__What to work on__. Scan the entries below and extract each line with the word "outcomes" in it.

++++

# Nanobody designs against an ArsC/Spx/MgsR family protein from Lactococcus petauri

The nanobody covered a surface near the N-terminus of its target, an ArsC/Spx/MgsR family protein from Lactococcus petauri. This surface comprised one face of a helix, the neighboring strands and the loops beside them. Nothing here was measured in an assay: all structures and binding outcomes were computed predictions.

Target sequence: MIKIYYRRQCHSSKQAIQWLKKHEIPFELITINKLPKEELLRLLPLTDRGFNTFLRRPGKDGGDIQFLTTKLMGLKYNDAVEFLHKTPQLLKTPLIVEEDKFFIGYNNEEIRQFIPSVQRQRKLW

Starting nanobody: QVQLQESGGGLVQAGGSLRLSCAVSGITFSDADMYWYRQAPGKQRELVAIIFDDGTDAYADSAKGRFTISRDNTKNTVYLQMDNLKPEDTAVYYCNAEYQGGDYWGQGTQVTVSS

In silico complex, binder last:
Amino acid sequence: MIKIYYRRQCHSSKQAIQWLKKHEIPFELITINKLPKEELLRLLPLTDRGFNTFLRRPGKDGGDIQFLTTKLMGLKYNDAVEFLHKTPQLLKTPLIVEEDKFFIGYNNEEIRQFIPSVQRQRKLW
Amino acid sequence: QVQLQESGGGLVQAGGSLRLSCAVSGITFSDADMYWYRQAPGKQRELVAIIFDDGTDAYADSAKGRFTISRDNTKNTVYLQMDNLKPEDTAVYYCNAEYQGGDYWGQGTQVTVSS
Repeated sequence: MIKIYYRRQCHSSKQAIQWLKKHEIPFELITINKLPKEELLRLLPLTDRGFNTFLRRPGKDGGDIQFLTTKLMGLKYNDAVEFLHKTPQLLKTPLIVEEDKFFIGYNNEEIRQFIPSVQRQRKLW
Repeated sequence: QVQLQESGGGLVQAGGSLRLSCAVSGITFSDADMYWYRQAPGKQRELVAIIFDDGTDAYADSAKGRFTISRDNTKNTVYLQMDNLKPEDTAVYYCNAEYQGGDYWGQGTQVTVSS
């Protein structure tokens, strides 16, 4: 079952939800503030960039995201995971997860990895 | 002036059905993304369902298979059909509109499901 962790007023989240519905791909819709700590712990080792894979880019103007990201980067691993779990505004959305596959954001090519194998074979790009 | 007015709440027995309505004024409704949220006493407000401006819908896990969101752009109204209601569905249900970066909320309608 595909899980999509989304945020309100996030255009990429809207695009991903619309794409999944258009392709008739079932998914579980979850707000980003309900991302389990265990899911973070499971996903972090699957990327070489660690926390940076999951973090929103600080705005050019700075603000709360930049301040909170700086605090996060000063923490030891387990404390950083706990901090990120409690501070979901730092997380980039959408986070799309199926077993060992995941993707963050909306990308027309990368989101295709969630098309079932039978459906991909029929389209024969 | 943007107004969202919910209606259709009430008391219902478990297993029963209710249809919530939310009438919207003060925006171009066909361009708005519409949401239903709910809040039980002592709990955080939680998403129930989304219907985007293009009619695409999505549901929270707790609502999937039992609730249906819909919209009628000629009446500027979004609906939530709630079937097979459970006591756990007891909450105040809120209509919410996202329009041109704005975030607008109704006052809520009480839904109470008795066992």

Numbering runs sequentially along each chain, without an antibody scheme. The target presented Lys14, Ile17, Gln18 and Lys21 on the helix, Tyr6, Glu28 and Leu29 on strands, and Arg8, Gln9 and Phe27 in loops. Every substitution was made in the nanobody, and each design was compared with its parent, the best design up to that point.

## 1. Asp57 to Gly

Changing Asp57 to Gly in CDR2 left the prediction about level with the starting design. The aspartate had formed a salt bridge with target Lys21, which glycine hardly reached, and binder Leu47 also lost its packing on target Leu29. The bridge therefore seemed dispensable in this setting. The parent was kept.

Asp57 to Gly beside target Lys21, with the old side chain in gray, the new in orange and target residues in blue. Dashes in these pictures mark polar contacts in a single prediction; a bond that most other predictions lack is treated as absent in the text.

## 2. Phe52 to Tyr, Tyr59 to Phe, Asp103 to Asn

++++

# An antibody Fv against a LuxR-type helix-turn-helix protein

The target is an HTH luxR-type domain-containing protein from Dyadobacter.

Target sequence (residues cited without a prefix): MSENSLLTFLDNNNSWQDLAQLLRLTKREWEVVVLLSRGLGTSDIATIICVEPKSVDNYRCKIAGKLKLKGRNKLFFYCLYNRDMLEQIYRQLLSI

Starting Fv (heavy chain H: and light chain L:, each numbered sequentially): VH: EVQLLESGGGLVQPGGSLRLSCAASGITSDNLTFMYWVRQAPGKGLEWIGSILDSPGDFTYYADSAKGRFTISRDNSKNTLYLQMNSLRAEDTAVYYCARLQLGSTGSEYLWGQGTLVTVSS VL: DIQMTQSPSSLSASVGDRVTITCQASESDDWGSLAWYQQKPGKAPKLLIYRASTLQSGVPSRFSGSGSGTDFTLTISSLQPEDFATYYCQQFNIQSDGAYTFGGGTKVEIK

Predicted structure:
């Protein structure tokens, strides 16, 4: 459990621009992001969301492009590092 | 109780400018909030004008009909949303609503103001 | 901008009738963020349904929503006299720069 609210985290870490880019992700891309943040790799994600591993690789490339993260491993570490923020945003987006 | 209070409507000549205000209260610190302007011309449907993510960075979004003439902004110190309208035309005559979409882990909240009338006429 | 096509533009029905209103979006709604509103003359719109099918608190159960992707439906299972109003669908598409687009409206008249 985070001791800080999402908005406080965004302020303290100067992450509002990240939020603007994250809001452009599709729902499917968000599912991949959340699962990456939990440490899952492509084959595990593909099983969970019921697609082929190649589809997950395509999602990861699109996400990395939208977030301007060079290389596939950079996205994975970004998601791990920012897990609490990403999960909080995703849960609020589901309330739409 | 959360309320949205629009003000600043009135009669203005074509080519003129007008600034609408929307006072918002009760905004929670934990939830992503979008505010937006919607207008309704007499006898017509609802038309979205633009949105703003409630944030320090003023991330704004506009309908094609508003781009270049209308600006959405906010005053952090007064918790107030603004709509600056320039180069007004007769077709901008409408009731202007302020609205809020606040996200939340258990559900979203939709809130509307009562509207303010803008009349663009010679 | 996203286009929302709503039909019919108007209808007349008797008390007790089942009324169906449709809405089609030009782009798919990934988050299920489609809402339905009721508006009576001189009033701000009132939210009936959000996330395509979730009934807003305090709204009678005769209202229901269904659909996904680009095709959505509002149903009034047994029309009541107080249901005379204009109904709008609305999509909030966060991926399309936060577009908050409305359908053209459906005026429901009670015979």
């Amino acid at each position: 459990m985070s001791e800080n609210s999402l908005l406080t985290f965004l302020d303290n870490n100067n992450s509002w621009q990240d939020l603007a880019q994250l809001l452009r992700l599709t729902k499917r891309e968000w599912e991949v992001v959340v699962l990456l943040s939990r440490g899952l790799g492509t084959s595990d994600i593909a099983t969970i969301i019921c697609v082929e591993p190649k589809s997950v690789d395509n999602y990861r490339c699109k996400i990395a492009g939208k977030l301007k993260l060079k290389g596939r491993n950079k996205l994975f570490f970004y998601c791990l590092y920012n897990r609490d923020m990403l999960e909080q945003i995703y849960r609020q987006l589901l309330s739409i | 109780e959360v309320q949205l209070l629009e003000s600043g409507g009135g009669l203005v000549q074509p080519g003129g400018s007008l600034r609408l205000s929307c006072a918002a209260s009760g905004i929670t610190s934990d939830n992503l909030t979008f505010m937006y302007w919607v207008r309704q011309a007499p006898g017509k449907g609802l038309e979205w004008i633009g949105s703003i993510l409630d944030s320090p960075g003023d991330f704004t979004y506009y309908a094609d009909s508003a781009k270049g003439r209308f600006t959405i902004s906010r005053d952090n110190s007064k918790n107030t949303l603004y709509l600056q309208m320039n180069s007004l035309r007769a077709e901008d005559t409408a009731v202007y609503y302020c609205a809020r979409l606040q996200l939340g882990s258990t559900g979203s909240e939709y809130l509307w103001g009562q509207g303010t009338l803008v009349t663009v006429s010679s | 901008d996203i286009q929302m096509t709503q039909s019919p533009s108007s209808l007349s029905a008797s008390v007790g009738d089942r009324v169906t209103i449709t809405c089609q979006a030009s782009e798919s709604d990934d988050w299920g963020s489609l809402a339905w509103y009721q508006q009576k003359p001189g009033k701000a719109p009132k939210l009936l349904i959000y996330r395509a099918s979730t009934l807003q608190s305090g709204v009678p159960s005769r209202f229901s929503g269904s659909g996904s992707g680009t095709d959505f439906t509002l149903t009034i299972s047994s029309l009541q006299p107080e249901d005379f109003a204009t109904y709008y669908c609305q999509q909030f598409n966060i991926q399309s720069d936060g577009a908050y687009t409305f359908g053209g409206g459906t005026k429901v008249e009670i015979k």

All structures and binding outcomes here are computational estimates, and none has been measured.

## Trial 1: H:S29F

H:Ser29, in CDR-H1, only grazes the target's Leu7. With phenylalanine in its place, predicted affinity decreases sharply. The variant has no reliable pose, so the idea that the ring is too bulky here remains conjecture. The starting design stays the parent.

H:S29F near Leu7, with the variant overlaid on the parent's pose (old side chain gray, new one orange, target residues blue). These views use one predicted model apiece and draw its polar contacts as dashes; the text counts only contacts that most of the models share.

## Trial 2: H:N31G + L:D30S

++++

__Solution for this problem__.
The nanobody covered a surface near the N-terminus of its target, an ArsC/Spx/MgsR family protein from Lactococcus petauri. This surface comprised one face of a helix, the neighboring strands and the loops beside them. Nothing here was measured in an assay: all structures and binding outcomes were computed predictions.
All structures and binding outcomes here are computational estimates, and none has been measured.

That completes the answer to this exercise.